Since Firefox 3 came out, I have been impressed three more times by Firefox:
- The font-rendering and over all appearance has been solidly improved.
- The awesome bar is…well…awesome.
- It no longer looks like a ported Windows application, it is solidly Mac, which is a nice
Those are certainly not the only things, but they strike me as the most important new features. It’s extensibility is also a very important feature, namely the plug-ins that I find myself (or forget that I am) using constantly or at least frequently:
- Firebug is an excellent, nimble, powerful HTML/JS/CSS debugger, and it does it all on-the-fly. It can bog page loads a bit at times, but the app itself is quite speedy.
- NoScript is an extension allows you to turn off JS for a site by default. It is also interesting to see how well implemented a site’s JS is and what features are reliant on it. It can, however, be as annoying as useful.

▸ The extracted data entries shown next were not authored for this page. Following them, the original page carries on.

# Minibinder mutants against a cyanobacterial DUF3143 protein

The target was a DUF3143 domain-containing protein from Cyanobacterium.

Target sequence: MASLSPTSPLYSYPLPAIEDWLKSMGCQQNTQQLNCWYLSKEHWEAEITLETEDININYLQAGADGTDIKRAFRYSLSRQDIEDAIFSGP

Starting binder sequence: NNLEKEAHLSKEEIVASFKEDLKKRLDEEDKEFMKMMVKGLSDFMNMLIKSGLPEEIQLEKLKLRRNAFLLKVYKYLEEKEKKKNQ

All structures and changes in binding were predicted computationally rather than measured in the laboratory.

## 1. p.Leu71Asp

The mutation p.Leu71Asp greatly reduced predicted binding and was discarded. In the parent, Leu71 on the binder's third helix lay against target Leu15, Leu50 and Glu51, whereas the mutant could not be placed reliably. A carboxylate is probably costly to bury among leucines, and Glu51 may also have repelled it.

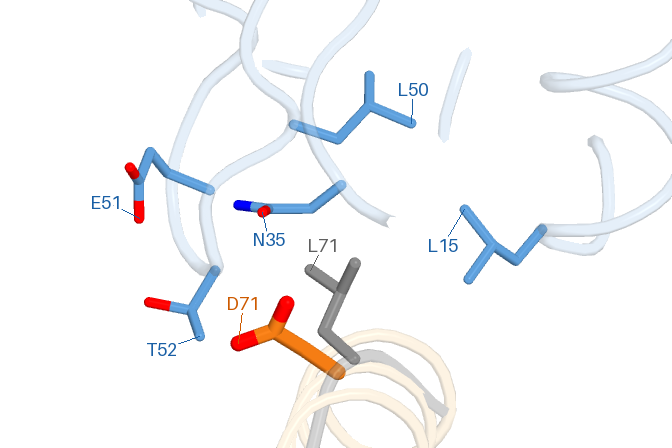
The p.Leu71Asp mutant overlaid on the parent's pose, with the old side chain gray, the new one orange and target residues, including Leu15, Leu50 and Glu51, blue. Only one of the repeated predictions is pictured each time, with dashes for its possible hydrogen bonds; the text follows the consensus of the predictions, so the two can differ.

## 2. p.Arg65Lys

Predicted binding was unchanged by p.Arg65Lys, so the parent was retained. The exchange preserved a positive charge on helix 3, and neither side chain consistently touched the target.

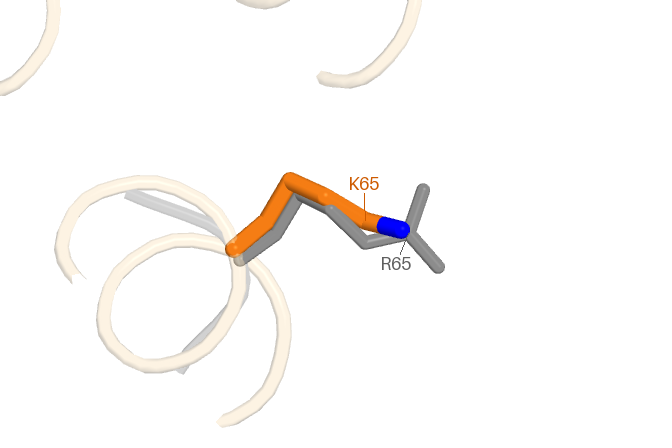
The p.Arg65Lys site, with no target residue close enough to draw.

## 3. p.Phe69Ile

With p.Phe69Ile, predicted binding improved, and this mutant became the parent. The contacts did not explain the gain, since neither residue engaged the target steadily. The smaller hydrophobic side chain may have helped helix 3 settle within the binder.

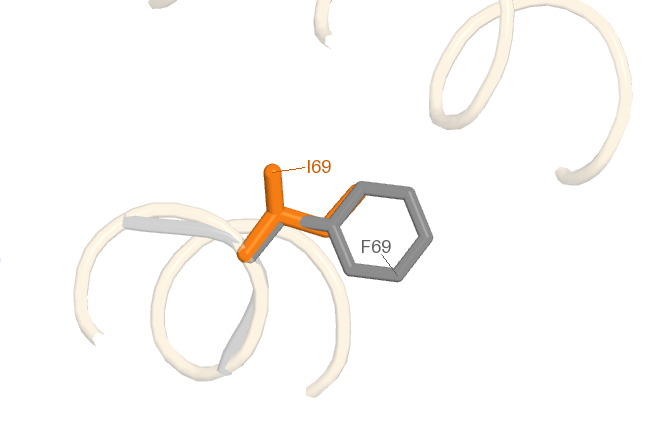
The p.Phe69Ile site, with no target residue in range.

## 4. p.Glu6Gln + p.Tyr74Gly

- Adblock Plus is another great application that blocks a lot of unsightly (or unseemly) advertisements, e.g. those depicting scantily-clad women, etc. It comes with a free subscription service that allows you to use the recommendations of others that have stumbled upon noxious content.
- Others include the Web Developer toolbar, 1Password for Mac, IETab and IE View Lite for Windows
- Another feature that is not new, though often overlooked, is the find-as-you-type text search. If you enable it in Tools>Options…>Advanced Tab>General Sub-tab>Accessibility box>“Search for text when I start typing” it will allow you to find text as you type it. Furthermore, using the apostrophe (single quote or “’”) first will look only in link text. That has been such a great productivity booster! It is not impressive to consider how useful it is until you consider the IE6/7 Crtl+F search, or a similar search.
- Greater use of non-modal dialogs that appear at top and bottom in banners or ribbons, like the password saving that you can approve after you have seen that it is was correct. NoScript also uses a banner at the bottom to notify that scripts remain unexecuted.
The only thing that I really miss of the features I expected is the lack of support for Mac’s Keychain Application. Firefox stores them in its own space.
I think one thing that Safari has always done well is a simple and inviting user interface which keeps their products from becoming bloated. Firefox has the poor distinction of often seeming bloated because we (yes, me included) often load on too many add-ons and become disgusted by how slow it becomes. That is not Firefox, it is my overburdening of it.
Safari’s lack of those features has made it increasingly unable to be the heavy-lifting browser I need in my daily work as a web developer, designer and administrator. (Of course that does not free me from my duty to test in IE 6&7, Firefox and Safari.)